__WHAT YOU WILL DO__. Restate, exactly as written, the entries below from the line that holds "Each candidate is" through the line that holds "## A41L + K58F + Y61F". Pictures are not part of the copy.

__INPUT__.

++++++++++

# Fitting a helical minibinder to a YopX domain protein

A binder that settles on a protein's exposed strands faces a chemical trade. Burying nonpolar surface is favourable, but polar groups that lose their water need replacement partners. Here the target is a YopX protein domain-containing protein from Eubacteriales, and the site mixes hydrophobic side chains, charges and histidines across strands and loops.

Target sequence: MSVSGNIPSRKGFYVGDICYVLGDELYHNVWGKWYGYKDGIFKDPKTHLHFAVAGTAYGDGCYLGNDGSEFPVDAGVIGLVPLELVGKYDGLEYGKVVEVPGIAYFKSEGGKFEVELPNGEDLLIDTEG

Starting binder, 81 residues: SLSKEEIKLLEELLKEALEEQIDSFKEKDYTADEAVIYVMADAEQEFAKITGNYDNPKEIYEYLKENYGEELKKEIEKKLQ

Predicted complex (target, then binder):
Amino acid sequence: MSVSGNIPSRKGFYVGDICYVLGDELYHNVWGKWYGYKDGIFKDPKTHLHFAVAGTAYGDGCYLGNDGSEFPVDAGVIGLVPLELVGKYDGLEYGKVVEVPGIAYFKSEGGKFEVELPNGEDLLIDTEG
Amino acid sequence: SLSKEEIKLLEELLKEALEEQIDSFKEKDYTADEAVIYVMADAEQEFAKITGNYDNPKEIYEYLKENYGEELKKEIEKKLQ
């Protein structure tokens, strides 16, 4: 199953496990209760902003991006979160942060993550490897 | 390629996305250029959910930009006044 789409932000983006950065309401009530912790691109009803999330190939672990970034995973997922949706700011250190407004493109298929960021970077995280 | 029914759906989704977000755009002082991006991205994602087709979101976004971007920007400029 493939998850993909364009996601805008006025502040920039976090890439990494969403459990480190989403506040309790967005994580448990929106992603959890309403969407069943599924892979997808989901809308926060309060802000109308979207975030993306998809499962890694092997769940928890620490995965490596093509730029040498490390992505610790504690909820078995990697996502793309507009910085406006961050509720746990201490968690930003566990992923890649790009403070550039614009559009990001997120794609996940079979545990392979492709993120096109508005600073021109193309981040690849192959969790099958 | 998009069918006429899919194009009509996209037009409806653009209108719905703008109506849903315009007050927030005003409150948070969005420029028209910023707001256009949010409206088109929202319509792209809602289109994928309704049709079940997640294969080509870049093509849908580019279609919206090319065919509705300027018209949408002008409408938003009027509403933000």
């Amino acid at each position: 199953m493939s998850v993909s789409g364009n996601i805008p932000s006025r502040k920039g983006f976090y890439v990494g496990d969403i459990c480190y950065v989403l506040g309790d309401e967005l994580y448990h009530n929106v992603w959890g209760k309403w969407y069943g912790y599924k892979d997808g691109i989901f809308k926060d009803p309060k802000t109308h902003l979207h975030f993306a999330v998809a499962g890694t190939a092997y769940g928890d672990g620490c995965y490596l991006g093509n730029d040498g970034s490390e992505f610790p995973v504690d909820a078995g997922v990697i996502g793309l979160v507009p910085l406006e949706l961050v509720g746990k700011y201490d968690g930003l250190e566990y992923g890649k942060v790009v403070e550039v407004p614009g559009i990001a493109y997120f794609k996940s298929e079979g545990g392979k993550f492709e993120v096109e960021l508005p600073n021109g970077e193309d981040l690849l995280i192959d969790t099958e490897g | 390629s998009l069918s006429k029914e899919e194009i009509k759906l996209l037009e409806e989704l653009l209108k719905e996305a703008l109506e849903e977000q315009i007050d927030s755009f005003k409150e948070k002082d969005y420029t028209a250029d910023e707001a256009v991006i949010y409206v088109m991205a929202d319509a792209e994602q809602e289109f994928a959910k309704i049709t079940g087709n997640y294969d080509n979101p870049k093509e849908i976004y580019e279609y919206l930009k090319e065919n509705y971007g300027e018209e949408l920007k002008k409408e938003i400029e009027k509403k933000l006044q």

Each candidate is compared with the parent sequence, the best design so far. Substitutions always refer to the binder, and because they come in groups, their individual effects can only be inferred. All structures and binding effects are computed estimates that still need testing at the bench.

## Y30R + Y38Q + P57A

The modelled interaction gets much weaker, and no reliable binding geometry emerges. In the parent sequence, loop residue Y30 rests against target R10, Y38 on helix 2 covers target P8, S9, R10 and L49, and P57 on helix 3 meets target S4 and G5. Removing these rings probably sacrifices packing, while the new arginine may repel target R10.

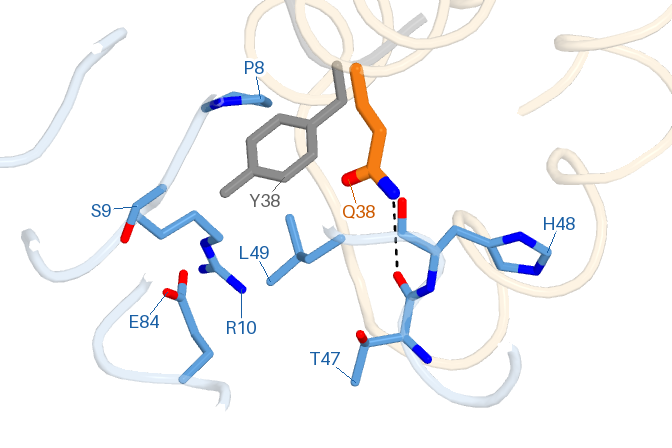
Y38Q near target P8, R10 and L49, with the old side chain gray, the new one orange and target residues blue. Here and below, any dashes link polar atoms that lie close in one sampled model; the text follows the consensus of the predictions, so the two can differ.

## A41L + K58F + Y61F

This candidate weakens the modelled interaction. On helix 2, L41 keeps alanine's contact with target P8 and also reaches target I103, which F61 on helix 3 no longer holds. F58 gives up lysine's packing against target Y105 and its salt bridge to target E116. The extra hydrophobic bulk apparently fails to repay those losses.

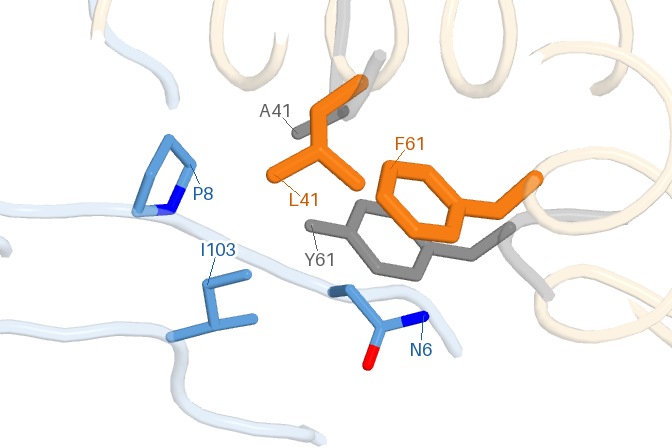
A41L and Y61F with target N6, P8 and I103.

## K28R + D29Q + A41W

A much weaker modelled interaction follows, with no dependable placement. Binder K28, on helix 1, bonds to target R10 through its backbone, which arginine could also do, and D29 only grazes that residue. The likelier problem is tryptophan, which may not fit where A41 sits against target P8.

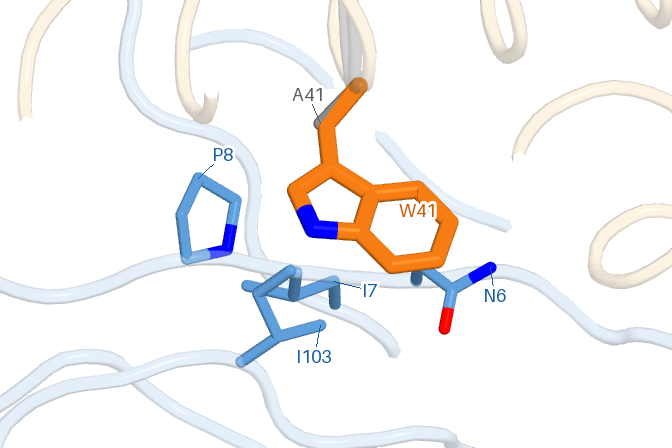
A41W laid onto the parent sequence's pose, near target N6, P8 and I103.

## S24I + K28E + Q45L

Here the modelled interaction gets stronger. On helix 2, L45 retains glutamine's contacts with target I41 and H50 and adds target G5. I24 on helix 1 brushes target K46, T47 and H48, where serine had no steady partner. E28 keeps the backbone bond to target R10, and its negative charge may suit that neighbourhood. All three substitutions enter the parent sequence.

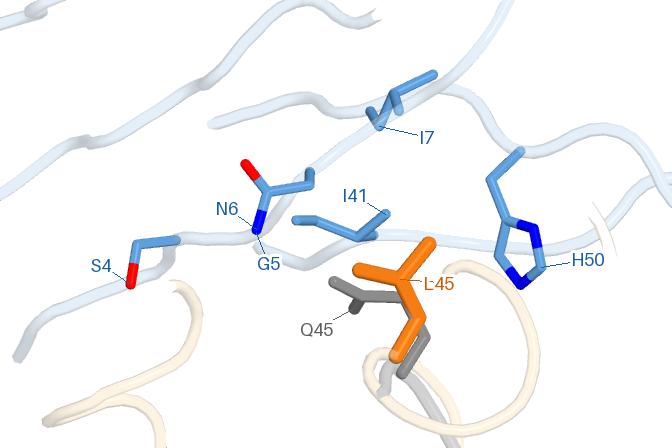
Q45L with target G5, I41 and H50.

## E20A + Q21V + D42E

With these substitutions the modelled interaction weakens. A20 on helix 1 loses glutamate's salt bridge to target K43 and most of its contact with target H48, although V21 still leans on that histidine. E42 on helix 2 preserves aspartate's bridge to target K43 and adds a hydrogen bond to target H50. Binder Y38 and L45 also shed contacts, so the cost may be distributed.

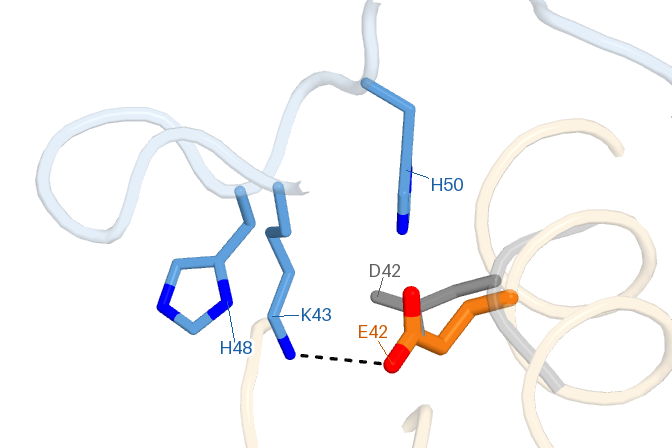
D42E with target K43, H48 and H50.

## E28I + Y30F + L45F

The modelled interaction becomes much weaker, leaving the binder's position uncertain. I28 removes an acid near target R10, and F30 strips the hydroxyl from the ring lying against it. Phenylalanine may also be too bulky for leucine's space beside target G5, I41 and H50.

++++++++++

__ANSWER SECTION__.
Each candidate is compared with the parent sequence, the best design so far. Substitutions always refer to the binder, and because they come in groups, their individual effects can only be inferred. All structures and binding effects are computed estimates that still need testing at the bench.

## Y30R + Y38Q + P57A

The modelled interaction gets much weaker, and no reliable binding geometry emerges. In the parent sequence, loop residue Y30 rests against target R10, Y38 on helix 2 covers target P8, S9, R10 and L49, and P57 on helix 3 meets target S4 and G5. Removing these rings probably sacrifices packing, while the new arginine may repel target R10.

Y38Q near target P8, R10 and L49, with the old side chain gray, the new one orange and target residues blue. Here and below, any dashes link polar atoms that lie close in one sampled model; the text follows the consensus of the predictions, so the two can differ.

## A41L + K58F + Y61F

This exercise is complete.